Cotto’s grandmother was born in Sicily and she brought her cooking talents to America to feed her children and grandchildren. The traditional Italian Sunday family dinner was where his love for food started, but growing up in an environment where his dynamic mother was the host, the chef and the life of the party, he desired to do the same, to use food as a connection to people.
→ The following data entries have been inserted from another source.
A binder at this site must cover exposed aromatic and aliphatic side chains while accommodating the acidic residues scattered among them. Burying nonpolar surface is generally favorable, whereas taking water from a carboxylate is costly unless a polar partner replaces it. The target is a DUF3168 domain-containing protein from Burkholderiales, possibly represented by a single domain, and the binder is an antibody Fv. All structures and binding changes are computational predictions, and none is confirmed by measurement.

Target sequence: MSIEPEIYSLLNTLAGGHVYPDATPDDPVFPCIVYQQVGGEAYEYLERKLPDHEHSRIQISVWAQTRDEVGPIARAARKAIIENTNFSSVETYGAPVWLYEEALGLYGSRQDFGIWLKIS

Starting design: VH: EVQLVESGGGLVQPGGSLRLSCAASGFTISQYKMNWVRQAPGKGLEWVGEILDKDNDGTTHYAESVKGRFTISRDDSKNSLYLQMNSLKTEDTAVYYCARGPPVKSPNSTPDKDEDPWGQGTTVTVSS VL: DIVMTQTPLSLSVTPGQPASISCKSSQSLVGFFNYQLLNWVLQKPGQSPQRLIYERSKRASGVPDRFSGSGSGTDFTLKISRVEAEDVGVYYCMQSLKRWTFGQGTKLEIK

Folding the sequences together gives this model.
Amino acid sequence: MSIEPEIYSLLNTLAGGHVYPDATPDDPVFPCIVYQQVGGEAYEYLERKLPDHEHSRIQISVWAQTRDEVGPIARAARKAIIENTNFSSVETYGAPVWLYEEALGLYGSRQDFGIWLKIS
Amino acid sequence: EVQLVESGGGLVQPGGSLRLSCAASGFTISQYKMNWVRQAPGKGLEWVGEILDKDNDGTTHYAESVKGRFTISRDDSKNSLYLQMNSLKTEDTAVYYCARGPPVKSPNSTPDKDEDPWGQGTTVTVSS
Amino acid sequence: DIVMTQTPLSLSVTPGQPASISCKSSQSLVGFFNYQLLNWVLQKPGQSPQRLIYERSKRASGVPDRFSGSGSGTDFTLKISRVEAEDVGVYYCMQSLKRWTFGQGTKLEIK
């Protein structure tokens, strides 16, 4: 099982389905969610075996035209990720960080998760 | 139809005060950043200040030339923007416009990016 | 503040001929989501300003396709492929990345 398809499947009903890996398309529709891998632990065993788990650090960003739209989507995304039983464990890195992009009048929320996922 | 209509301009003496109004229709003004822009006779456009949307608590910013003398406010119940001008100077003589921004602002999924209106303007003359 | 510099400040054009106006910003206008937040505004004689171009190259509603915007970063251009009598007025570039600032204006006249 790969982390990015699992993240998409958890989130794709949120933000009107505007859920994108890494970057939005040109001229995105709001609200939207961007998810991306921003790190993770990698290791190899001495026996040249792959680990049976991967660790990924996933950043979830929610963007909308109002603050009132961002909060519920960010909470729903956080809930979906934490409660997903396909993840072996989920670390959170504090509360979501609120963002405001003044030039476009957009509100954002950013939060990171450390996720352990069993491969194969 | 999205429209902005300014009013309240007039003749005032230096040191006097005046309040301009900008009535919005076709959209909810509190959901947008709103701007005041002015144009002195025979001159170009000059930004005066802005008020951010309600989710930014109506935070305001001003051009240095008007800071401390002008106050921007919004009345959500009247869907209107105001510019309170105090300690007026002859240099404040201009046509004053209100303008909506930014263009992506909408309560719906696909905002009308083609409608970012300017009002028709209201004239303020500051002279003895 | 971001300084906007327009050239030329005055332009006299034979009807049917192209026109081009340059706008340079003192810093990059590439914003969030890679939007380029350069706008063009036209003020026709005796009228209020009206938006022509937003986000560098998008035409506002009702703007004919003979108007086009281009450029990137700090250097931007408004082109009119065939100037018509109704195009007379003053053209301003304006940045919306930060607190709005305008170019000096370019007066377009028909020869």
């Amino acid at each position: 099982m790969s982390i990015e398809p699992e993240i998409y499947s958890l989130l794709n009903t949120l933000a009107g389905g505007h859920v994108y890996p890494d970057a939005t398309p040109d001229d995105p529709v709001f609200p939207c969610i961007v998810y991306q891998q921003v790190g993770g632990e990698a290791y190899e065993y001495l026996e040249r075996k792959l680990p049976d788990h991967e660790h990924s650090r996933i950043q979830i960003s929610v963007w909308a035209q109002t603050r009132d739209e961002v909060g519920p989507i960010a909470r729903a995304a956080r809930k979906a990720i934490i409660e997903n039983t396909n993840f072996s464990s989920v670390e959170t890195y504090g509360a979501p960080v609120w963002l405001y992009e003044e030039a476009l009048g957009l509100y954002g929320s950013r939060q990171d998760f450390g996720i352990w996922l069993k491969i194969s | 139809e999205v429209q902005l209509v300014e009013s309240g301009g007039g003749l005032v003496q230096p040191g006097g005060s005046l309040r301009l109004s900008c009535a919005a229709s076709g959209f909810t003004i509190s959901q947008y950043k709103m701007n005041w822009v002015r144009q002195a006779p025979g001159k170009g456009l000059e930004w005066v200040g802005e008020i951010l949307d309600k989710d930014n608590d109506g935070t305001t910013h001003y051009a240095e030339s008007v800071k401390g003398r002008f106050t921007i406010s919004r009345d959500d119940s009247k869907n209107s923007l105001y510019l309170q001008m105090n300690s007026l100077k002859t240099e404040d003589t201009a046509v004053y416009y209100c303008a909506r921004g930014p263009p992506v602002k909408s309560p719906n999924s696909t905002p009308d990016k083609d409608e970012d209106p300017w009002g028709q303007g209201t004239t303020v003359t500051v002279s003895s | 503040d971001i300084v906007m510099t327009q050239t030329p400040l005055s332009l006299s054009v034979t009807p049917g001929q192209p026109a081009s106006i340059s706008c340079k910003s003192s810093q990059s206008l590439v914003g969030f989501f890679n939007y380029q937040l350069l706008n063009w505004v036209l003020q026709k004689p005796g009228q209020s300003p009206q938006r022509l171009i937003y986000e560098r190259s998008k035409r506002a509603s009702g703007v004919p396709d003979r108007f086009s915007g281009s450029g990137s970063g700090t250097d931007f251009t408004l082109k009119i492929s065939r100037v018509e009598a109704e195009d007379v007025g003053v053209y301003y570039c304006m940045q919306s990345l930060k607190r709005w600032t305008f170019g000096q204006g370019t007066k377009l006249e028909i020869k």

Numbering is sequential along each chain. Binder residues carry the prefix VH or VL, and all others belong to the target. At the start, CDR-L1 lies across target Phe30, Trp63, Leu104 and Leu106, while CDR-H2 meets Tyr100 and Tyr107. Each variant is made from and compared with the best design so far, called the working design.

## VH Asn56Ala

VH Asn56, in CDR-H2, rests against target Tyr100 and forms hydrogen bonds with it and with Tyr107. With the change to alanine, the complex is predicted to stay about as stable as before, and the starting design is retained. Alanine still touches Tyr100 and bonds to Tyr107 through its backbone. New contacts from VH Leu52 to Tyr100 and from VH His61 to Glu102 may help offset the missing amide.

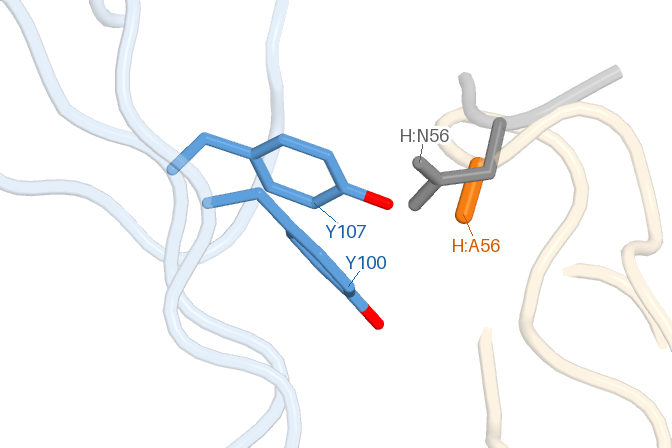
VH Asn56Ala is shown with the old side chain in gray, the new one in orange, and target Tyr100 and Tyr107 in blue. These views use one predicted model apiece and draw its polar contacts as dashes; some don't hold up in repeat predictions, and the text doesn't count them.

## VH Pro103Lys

This knowledge of food Cotto has - specifically the smell, taste, appearance, sound, and feel - is an important tool in his writing. Food is an easy and universal subject that brings “sensory pleasure to readers,” Cotto pointed out. It is also a strong narrative device, he tells the 92Y audience, “things happen around a table, and things have to happen, or it’s not a story. I like using the [dinner] table.” Cotto also states the idea that food “conjures memories,” which is also a strong writing device he utilizes in his latest book, Cucina Tipica: An Italian Adventure. It was “food and wine” that helped connect the main character to his past and bring meaning to his life.
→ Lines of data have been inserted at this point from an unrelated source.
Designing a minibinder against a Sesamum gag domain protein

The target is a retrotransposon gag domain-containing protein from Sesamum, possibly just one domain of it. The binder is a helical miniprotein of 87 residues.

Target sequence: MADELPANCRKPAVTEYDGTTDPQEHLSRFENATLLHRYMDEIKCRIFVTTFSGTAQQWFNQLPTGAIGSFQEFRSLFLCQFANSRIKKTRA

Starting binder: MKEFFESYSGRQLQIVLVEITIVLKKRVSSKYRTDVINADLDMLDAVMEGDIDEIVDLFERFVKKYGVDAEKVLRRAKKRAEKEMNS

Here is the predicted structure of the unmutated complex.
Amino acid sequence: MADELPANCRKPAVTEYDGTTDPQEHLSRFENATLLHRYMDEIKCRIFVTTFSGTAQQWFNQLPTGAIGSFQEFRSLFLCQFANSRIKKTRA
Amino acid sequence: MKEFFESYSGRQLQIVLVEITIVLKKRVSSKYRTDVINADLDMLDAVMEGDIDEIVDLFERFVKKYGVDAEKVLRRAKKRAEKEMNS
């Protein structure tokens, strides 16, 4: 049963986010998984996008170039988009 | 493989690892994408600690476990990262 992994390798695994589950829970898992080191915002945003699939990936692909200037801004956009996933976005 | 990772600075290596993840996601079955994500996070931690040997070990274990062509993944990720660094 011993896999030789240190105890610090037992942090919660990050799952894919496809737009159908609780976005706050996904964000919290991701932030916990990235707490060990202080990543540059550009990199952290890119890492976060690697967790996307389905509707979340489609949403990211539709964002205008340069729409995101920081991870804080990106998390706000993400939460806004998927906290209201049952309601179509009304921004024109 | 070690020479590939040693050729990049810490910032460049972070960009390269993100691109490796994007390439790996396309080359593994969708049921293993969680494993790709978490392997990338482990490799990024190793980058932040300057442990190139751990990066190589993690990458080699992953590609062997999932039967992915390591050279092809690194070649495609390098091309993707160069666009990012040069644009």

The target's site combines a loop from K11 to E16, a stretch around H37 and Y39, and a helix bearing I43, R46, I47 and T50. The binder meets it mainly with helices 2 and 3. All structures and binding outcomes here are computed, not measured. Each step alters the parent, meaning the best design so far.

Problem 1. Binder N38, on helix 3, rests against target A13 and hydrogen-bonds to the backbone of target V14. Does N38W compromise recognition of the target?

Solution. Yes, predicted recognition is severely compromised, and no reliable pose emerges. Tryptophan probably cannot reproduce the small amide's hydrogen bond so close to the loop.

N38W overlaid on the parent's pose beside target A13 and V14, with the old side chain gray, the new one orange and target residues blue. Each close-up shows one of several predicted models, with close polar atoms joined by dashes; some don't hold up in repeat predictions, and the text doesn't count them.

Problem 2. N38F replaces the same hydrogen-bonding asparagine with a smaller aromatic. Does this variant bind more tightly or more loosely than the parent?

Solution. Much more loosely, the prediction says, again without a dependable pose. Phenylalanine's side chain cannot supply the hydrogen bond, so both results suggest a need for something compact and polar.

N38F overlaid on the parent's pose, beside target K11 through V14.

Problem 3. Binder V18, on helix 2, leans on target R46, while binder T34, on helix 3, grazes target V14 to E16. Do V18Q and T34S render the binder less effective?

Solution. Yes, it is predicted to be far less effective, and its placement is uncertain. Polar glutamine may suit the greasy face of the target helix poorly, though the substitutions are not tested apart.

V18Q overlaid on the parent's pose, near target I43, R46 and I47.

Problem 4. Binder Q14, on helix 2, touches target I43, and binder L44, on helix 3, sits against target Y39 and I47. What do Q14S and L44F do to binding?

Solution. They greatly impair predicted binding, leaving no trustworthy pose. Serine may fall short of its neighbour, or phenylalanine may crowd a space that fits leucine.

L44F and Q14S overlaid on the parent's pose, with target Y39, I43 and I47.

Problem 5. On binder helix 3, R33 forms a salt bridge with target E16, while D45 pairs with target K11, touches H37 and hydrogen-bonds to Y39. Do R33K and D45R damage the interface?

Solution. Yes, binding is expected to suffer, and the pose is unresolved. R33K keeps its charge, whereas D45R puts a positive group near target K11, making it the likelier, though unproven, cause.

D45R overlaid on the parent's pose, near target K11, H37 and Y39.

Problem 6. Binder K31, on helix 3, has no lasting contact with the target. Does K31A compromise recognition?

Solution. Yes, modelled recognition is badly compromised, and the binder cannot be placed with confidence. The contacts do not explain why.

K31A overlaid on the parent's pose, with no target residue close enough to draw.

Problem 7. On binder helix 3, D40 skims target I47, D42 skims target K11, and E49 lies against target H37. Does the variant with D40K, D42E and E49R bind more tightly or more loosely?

The setting of Cucina Tipica: An Italian Adventure was inspired by Cotto’s one year of living in Italy. After Cotto found that a short vacation in Italy wasn’t enough, he and his wife decided to move to the hills south of Florence where Cotto wrote his first novel, The Domino Effect. What they ate, where they lived, and the people they met while living in Italy are all brought to life in his third novel.
Cotto’s latest book touches on more than just cuisine. It’s about place and the importance of environment. To learn more, head over to the Brooklyn Book Festival this Sunday (3:00, North Stage of Cadman Plaza East) to hear the author himself talk about his characters and how a holiday in Italy can turn into self-reflection, new perspectives, and a new home. And a lot of good meals
Andrew Cotto will be a part of the “Lost and Found: Writing Through Social Burnout” Panel at the Brooklyn Book Festival North Stage, Cadman Plaza East on Sunday, Sept. 22 at 3:00 pm. The panel “explores the social pressures that are put on modern citizens and the way they seek to cope, or escape, those pressures.”
In addition to writing, Andrew Cotto teaches English and Journalism courses at LIM College in Manhattan, New York.